Saturday 3 February 2024

Bomb Rush Cyberfunk Review

I never played Jet Set Radio and I really think I should've because it felt like in order to full appreciate this game, I need to have an established connection to it. I played Bomb Rush Cyberfunk because I thought it would get me into this kind of game and well, not really. I don't think this game is outright terrible and I was able to get to the end after all but at the same time, I haven't played a game in such a long time that I geniunely wanted to give up playing at multiple points.

Anyways I'll start with what I liked, the game oozes style and is great to look at, the characters look vibrant and can be pretty expressive, the animations can look great both during cutscenes and gameplay. The fact that there is enough plot to get me through the game was nice, since my big issue with Tony Hawk Pro Skater games is the lack of plot and how much of the game's challenges can feel meaningless as a result. I do wish there was more voice acting but what is here is impressive from a presentation standpoint.

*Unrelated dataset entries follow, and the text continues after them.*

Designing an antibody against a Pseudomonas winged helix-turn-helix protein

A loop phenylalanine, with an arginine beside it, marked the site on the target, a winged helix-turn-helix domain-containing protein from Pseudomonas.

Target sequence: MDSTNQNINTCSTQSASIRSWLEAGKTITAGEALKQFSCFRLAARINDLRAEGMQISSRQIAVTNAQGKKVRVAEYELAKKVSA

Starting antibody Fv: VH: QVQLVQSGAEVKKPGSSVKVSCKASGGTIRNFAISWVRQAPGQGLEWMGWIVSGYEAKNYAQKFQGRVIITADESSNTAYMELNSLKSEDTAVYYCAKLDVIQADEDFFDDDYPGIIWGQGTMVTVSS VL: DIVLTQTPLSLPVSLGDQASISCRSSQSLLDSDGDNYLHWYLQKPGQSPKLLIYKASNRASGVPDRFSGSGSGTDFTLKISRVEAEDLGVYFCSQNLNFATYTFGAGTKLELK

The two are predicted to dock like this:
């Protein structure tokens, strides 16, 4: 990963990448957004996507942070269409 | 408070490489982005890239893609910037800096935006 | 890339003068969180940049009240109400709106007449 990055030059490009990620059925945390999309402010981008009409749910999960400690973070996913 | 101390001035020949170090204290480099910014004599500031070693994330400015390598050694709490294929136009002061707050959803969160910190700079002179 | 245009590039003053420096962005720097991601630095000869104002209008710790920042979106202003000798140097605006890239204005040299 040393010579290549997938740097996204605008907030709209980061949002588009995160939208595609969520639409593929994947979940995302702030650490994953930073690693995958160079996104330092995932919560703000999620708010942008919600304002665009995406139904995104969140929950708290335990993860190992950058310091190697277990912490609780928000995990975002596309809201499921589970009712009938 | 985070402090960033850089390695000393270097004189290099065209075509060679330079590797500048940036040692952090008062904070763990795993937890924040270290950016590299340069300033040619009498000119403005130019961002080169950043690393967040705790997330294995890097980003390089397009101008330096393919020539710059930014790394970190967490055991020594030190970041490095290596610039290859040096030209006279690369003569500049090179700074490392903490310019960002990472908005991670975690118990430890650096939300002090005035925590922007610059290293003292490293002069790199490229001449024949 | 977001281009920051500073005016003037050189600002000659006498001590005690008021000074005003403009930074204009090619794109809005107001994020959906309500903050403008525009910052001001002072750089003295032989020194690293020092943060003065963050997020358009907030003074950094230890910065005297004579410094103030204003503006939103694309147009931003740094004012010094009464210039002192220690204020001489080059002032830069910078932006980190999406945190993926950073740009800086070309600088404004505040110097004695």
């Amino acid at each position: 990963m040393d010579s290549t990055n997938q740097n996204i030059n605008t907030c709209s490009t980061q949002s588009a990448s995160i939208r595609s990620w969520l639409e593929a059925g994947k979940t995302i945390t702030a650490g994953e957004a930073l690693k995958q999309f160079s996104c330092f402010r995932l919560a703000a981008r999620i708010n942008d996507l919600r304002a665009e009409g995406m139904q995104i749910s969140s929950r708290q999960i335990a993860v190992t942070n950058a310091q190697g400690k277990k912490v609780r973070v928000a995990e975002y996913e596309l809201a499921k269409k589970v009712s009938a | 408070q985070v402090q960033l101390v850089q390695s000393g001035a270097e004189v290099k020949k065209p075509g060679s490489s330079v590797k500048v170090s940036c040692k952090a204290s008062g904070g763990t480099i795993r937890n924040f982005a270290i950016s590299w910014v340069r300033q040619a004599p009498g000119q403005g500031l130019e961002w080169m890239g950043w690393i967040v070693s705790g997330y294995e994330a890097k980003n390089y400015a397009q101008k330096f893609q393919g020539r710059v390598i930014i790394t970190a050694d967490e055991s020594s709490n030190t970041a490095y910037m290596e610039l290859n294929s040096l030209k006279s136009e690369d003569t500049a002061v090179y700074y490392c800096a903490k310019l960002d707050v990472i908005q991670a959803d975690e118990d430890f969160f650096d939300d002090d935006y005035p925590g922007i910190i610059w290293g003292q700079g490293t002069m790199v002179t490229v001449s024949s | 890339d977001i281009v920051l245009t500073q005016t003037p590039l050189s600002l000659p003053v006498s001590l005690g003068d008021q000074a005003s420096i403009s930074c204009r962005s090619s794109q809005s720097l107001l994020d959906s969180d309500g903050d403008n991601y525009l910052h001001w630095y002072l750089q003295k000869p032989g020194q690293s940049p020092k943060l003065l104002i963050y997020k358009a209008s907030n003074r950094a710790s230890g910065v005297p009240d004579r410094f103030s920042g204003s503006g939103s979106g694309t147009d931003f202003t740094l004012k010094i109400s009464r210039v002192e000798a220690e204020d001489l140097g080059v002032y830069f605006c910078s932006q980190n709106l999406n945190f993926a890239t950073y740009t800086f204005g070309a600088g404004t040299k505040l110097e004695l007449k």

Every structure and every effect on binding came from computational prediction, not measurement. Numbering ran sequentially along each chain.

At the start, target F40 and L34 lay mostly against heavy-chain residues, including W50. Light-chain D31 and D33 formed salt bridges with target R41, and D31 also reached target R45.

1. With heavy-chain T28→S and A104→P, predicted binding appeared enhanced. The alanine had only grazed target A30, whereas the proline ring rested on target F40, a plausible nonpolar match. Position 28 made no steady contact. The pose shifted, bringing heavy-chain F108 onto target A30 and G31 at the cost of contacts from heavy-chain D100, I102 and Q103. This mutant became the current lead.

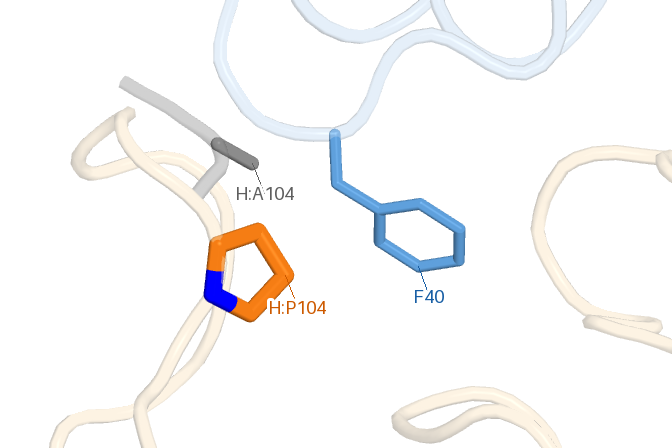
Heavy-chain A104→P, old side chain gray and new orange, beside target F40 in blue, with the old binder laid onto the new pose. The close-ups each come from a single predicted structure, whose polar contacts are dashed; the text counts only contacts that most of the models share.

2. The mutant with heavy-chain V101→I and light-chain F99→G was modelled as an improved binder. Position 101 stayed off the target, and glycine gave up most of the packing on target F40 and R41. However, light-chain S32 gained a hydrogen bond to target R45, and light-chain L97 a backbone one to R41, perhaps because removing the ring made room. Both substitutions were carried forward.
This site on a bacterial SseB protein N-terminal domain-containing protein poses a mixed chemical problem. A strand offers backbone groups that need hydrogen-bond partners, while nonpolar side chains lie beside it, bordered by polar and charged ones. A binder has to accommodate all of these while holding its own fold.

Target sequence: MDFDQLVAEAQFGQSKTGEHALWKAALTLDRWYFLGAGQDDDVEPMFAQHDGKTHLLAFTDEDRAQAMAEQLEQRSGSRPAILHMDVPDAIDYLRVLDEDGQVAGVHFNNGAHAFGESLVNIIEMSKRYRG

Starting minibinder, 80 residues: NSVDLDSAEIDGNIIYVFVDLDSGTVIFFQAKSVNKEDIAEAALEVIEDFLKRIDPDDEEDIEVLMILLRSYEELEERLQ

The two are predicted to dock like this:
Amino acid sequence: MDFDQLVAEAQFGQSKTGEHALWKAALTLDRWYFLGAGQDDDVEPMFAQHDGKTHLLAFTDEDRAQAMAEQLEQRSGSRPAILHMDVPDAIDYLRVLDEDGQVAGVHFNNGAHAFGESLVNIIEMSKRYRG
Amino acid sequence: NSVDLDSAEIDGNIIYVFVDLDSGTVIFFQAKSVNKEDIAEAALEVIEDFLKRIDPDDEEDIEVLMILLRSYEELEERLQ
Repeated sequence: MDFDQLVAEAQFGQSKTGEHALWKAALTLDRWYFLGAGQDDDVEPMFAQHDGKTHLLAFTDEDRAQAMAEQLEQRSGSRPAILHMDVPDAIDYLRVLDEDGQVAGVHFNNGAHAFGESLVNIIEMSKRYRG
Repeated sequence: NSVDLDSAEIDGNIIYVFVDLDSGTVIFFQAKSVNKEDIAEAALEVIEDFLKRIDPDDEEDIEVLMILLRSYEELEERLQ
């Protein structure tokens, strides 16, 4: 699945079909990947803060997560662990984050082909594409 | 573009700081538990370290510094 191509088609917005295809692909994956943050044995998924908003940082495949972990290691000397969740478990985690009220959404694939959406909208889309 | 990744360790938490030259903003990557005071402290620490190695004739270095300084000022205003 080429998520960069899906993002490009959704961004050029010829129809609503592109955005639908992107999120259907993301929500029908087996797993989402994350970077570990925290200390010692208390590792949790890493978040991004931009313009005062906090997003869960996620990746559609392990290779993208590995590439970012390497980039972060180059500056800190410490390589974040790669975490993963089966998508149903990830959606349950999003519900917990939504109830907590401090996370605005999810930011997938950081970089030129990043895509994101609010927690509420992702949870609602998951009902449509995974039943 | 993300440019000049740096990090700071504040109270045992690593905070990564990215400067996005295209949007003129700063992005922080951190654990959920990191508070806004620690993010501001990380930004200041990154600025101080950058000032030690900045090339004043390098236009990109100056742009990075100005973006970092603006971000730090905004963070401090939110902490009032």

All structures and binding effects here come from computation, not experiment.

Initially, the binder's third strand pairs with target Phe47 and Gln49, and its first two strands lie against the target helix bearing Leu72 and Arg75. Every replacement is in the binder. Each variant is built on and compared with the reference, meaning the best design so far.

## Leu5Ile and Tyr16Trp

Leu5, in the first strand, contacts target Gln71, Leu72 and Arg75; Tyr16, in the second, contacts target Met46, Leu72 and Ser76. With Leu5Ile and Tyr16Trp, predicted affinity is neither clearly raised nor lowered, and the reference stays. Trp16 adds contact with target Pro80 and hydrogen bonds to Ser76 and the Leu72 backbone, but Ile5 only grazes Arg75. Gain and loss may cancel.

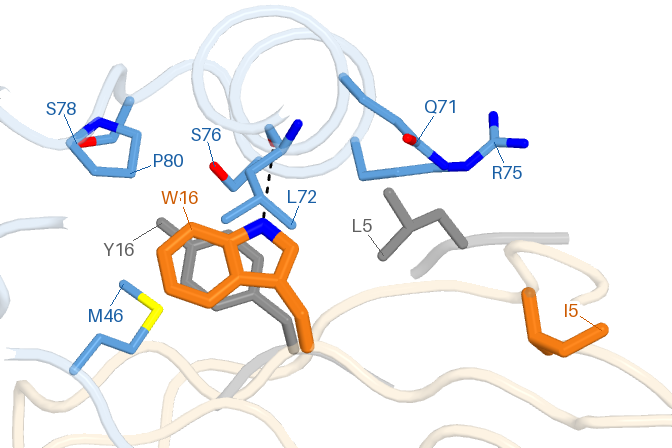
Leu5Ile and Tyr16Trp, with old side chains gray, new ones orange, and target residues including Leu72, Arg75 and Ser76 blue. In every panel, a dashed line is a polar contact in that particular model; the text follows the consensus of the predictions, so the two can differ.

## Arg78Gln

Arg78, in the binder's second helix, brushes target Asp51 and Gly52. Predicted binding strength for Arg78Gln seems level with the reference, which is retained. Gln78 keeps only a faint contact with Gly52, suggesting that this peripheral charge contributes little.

The game also has a very forgiving checkpoint system and for the most part isn't too hard to the point where I wanted to drop it. The Pyramid Island section and the DJ Cyber boss fight especially made me want to quit but I held on since the game never overly punished me upon dying. The music at times can be pretty good but it can also get infuriating to listen to after a certain point since the game to me can get very one note and the lack of different tracks especially that you have to find in the overworld only adds to that. Either there should've been more tracks composed without finding or just make generic ambient techno music.

Might as well get to the parts I am lukewarm on and wasn't big on. Like I said before, the game can get very one note, the game feels way too long, there's 5 boroughs when really there should've been 3-4 especially when the game reuses objectives and ideas so excessively

Every BRC chapter plays out like this, you tag some areas with graffiti, then challenge some of your rival gangs to do some platforming challengings or points battles, then fight a boss, fight the cops, get into a crew battle, then do a dream level, some of these will get mixed around but it plays out like I described. BRC loses steam pretty fast which is why there should've been 1 borough cut out since the game can get repetitive and not enough new is thrown to make the moment to moment gameplay interesting. If you enjoy this style of platforming then is probably going to be fine for you but this leads to my next issue:

The moment to moment platforming especially when the game forces you to be precise can make the game utterly infuriating to play. BRC in certain levels requires you to be more precise than a lot of 3D platformers. They are kind if something like OlliOllie World was made in 3D and while this sounds great on paper, in practice it leads to a lot of trial and error, for example there are moments where I jump and either there is a 50-50 chance I make the jump or fall to my death, half the time, I had so many problems just trying and hoping I can align my jumps right so I can land and not fall to my death. The dream levels are especially like this as well as Pyramid Island. Which requires a lot of precision platforming. A solution to this and this might be scoffed at is to have the grind magnetism be more forgiving and requires the player to be less precise and have it be less of a game of moving the left analog stick left and right and be a guessing game if you are going to make the grind or not. If your health didn't rengen after you fail a jump as well as the forgiving the checkpoint system, I would've dropped the game sooner.

Combat isn't very good either but at the same time, it's mostly easy and the regen health helps make it easier all though the police and combat could've been better like for example, why not grinding have you be harder to hit or build up a shield? Being good at grinding and chaining up points makes fighting the authorties easier or gives you more means to dispatch or avoid them. Felt like a missed opportunity.

Overall, BRC was a game I wanted to enjoy much more than I did, while it isn't terrible by any means, I wanted it to be good enough that I wanted to check out the Jet Set series but instead, I kind of don't even want to touch them now. Playing this game is an uphill battle if you never had an attachment towards Jet Set.